Amino acid MW varies between 57 (Gly) and 186 (Trp) or between 1 and 130 if only the weight of the residue is counted (-56 for the peptide backbone). This gives an average R weight ~61.5 or ~123 for average residue pairs. The deviation of a given amino acid pair from this average residue weight (RW) is calculated using the equation

SCI = 20-|[MW(A)+MW(B)-123] × 19/135|

This equation gives a maximal score (20) for amino acid pairs with a common RW = 123 and minimal score (1) for the Trp-Trp pair with maximal deviation from average (129 + 129 - 123 = 135). (In some cases it was convenient to move the SCI range by -16.2 to divide the co-locations into two equal groups (see 8).)

We have constructed many different variants of these indexes and matrices; one is called the SCH index and matrix, which means the sum of the SCI, CCI and HCI values.

A further useful index and matrix is the natural frequency index and matrix (NFM), which gives the calculated propensity of amino acid pairs if the co-locations occur randomly between two sequences each containing one amino acid per codon (i.e. 20 different residues, 63 altogether; this matrix is not shown).

Tools

We have developed a JAVA program called SeqX to detect, visualize and analyze residue co-locations in and between protein structures [14]. Eighty different protein structures were taken from the protein structure database [15] and residue co-locations were collected and summarized.
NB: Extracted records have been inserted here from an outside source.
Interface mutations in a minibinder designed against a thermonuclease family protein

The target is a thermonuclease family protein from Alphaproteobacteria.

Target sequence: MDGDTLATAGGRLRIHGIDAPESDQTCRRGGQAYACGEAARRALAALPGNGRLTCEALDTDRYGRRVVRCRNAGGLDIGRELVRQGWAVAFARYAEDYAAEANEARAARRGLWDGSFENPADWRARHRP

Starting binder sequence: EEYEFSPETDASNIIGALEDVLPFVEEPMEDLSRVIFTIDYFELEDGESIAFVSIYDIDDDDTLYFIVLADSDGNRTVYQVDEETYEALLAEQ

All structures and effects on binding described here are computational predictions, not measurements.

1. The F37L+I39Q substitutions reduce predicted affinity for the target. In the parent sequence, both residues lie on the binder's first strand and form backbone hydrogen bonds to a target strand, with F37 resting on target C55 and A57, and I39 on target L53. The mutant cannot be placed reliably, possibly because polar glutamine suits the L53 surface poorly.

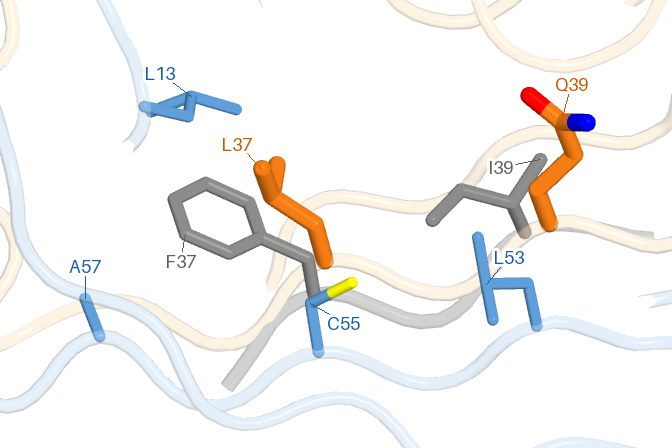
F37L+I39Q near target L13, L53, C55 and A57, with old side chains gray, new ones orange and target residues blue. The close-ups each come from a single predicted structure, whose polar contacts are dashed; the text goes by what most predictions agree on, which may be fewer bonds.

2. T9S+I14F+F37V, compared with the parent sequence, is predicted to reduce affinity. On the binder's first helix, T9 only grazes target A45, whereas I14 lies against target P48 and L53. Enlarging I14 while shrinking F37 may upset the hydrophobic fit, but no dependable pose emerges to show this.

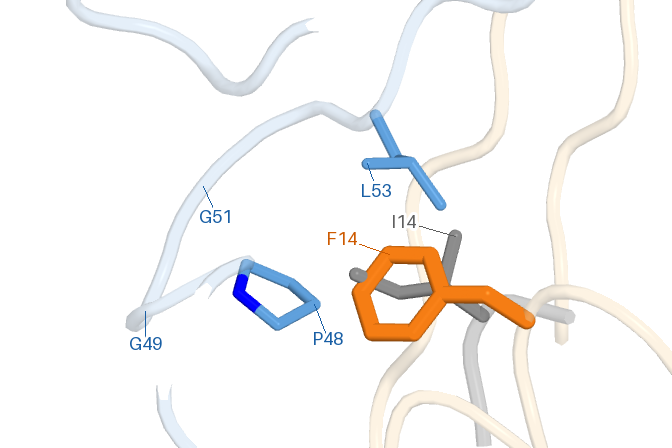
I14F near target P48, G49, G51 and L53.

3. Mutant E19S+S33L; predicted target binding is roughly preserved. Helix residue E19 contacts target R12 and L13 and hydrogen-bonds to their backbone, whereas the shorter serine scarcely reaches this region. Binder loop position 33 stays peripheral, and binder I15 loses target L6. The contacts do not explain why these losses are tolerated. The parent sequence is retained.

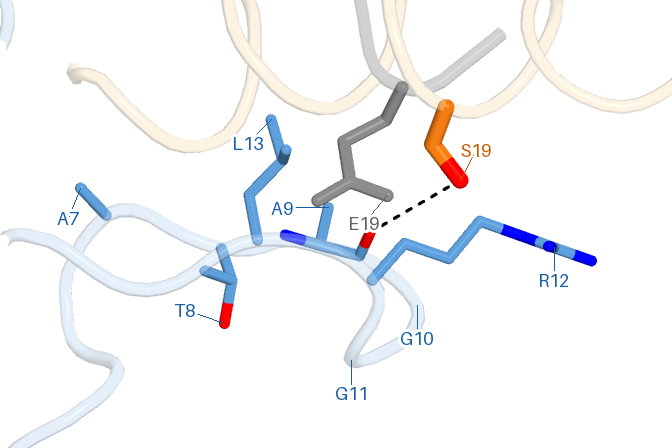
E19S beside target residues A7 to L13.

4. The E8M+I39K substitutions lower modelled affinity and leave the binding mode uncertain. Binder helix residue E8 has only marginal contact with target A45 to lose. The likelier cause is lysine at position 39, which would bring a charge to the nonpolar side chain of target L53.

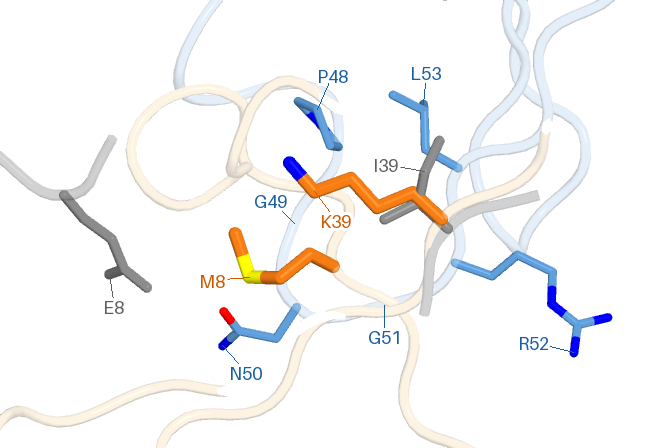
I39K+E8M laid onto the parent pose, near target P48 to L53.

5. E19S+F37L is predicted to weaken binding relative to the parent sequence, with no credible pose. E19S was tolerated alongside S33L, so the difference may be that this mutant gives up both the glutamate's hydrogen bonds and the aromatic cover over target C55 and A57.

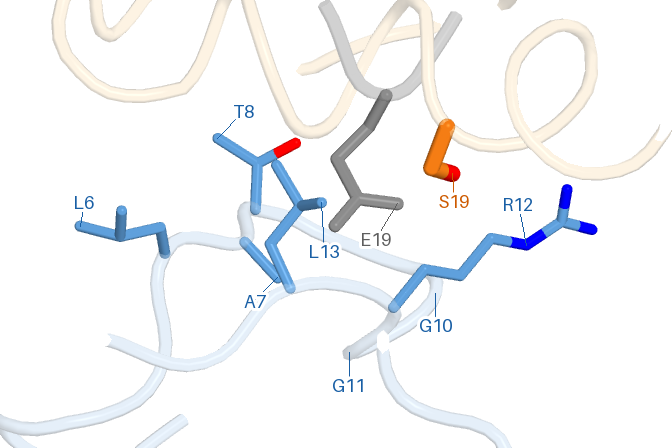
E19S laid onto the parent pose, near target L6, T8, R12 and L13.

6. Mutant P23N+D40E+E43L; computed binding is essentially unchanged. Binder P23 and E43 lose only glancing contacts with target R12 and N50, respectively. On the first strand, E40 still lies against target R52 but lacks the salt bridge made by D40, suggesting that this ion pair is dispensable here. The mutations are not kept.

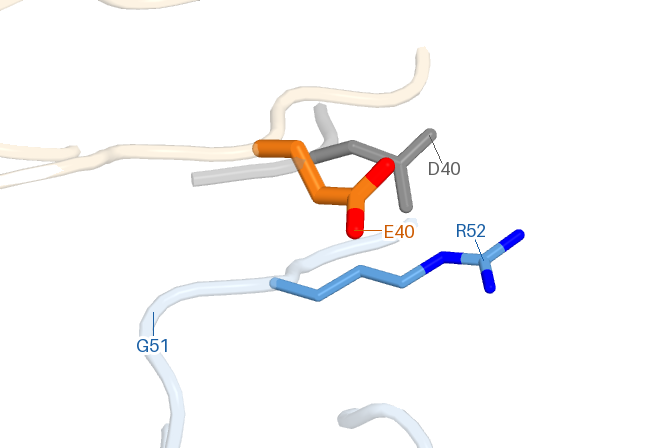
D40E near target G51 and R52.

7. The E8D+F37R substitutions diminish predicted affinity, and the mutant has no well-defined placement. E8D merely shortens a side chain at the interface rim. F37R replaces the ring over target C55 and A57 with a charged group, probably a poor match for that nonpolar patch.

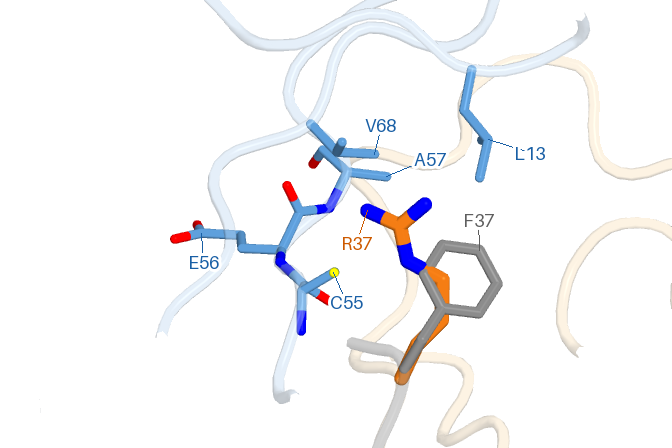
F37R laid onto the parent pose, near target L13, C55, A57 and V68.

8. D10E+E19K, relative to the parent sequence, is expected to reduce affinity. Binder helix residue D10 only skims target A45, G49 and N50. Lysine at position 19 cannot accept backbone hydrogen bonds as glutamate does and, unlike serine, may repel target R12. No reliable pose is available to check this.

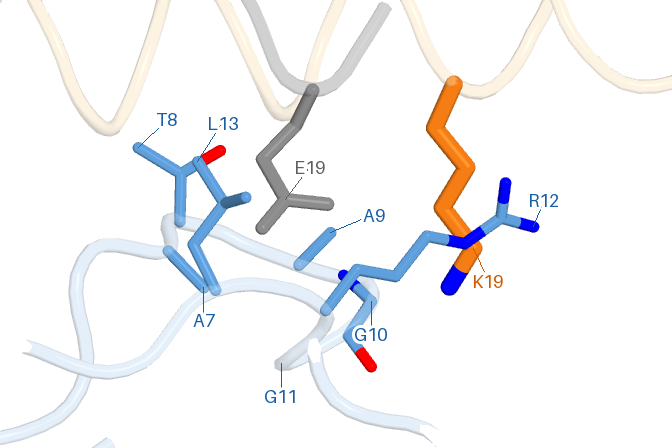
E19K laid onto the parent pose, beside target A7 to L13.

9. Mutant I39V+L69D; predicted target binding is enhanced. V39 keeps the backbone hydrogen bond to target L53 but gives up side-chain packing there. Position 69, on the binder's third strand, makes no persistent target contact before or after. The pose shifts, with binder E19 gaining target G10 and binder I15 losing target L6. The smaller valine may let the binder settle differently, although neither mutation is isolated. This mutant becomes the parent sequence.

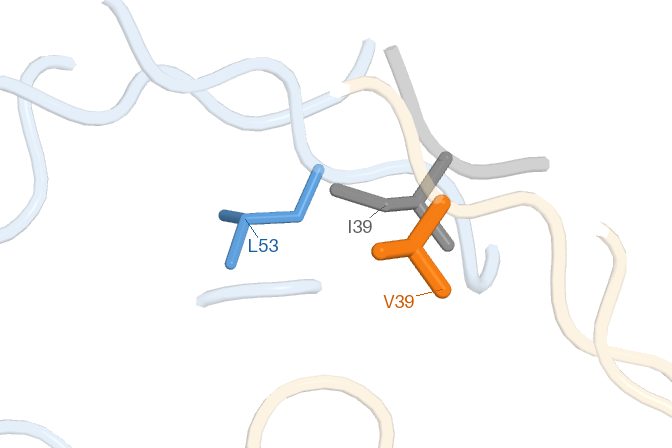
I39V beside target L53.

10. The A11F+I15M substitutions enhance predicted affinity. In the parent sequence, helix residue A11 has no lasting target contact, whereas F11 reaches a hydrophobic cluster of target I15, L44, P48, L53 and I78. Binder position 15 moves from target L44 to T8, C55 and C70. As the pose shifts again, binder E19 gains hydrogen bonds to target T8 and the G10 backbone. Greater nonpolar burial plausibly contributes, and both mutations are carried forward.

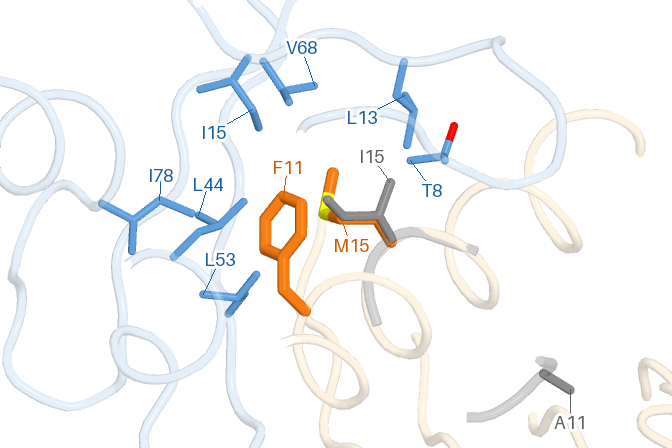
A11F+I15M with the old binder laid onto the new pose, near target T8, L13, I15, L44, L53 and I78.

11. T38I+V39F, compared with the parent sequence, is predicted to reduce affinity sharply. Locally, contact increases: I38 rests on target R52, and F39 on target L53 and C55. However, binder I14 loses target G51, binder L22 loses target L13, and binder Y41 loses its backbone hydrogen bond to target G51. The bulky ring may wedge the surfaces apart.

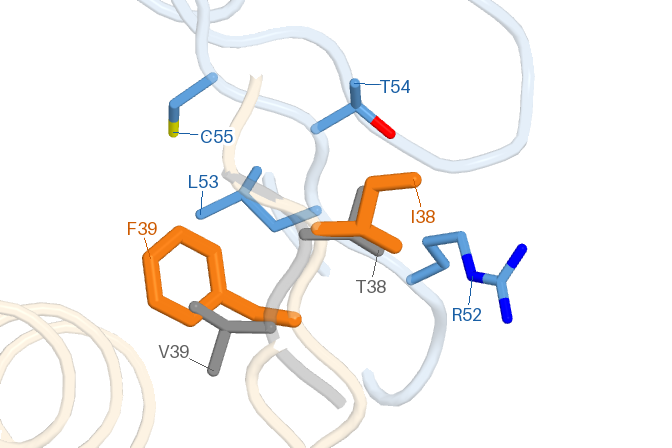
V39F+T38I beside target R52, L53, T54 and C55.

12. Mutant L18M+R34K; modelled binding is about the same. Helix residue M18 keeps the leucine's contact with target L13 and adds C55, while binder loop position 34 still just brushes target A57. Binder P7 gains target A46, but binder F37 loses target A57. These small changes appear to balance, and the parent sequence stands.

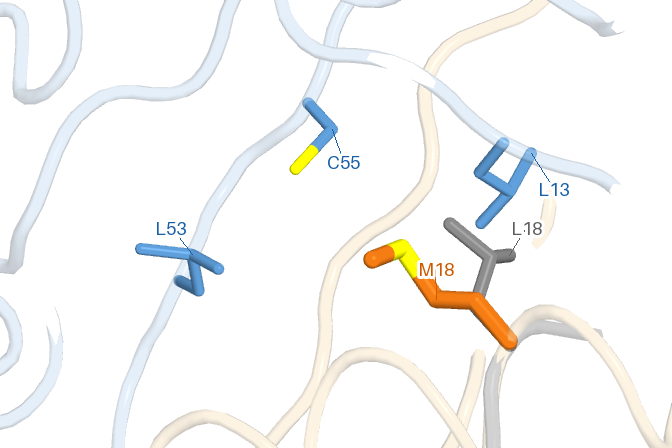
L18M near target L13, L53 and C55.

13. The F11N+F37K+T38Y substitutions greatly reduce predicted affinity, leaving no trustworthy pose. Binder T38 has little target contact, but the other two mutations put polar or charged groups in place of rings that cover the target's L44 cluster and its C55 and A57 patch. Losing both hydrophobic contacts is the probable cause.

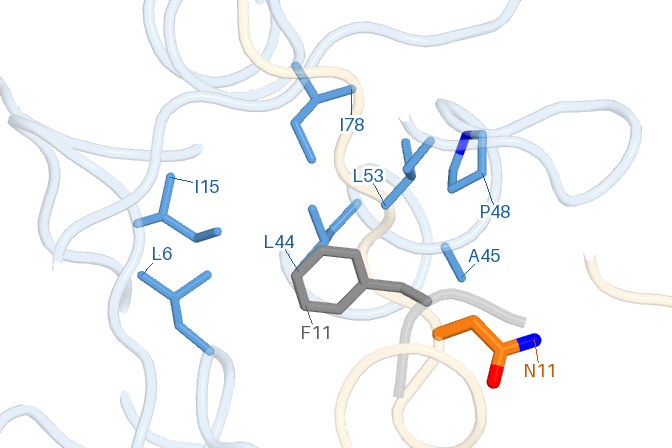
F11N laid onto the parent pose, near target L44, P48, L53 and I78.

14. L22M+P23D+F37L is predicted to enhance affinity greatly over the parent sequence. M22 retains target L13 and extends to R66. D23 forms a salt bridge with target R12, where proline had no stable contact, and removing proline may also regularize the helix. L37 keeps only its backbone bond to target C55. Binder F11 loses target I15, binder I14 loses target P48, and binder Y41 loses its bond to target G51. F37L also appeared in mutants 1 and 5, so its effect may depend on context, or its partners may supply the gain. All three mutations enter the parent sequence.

This collection of 20 × 20 amino acid pairs is referred to as "SeqX 80" data. Two residues were regarded as co-located if at least one atom belonging to a residue was within 6 Å radius from the C1alpha atom of the other residue. Residue neighbors (± 5) located on the same sequence were excluded.
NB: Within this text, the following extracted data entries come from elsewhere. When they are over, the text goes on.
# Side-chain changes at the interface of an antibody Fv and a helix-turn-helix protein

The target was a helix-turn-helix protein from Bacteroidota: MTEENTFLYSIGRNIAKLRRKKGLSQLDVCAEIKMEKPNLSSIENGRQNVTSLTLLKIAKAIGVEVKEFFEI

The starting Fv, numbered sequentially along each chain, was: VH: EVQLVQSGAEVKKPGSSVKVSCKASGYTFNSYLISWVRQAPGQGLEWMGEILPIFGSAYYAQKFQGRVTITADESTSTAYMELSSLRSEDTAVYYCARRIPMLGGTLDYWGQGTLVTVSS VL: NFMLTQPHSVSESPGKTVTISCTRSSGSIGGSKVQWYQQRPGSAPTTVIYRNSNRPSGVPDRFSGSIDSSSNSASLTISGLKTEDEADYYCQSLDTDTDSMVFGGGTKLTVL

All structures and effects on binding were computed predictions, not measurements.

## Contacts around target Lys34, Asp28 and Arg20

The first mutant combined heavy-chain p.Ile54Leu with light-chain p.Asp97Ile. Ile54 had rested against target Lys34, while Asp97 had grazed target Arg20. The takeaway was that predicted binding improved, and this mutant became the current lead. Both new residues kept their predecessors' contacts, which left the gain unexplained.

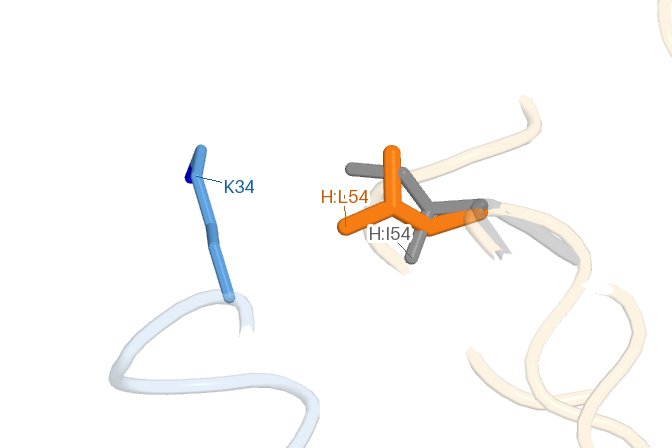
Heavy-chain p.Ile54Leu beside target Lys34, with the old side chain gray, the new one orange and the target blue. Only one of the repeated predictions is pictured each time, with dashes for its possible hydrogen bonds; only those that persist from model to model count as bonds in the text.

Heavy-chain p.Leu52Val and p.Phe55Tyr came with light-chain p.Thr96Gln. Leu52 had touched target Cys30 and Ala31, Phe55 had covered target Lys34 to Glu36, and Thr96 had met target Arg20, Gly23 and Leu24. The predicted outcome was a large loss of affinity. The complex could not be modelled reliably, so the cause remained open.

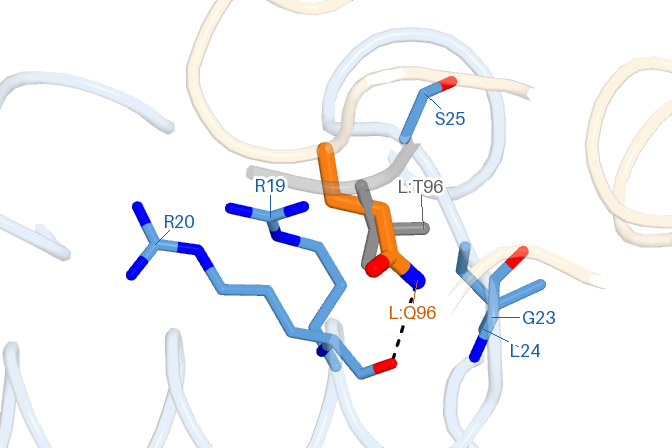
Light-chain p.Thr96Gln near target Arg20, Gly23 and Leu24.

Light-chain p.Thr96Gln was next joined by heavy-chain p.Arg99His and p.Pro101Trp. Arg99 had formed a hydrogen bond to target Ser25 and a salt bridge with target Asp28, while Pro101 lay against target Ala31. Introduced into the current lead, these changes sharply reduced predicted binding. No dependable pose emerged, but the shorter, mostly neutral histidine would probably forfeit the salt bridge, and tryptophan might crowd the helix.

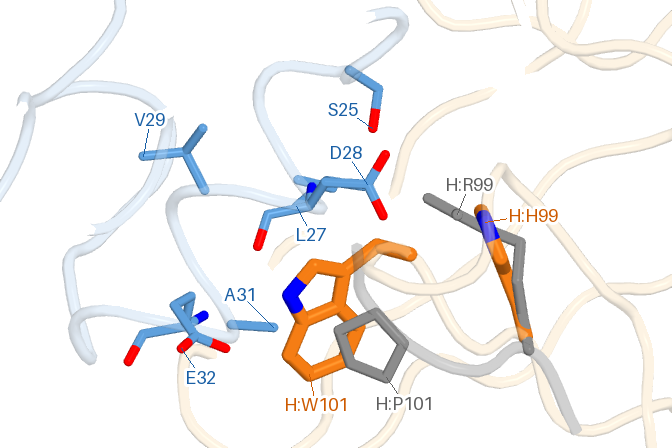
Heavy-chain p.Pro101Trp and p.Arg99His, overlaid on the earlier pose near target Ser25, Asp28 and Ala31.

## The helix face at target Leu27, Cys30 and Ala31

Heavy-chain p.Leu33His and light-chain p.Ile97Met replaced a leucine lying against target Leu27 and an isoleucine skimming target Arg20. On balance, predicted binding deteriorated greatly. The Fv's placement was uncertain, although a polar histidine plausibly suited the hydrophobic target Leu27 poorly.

There are about 40 high quality collections of amino acid collocation data. A classical collection is from Miyezawa and Jernigan [16, 17]. The numbers of amino acid contacts, as well as Contact Energies, showed an excellent correlation with the "SeqX 80" data (p < 0.0001, n = 210, linear regression analysis). This supports the general validity of the results.

A modified version of a dot-plot program, called Dotlet [16, 18], was used to reconstruct residue co-locations from the primary protein sequences and different compatibility matrices. This program routinely uses different standard matrices (such as PAM and Blosum) and the modification made it possible to add any additional large 27 × 27 numerical matrix.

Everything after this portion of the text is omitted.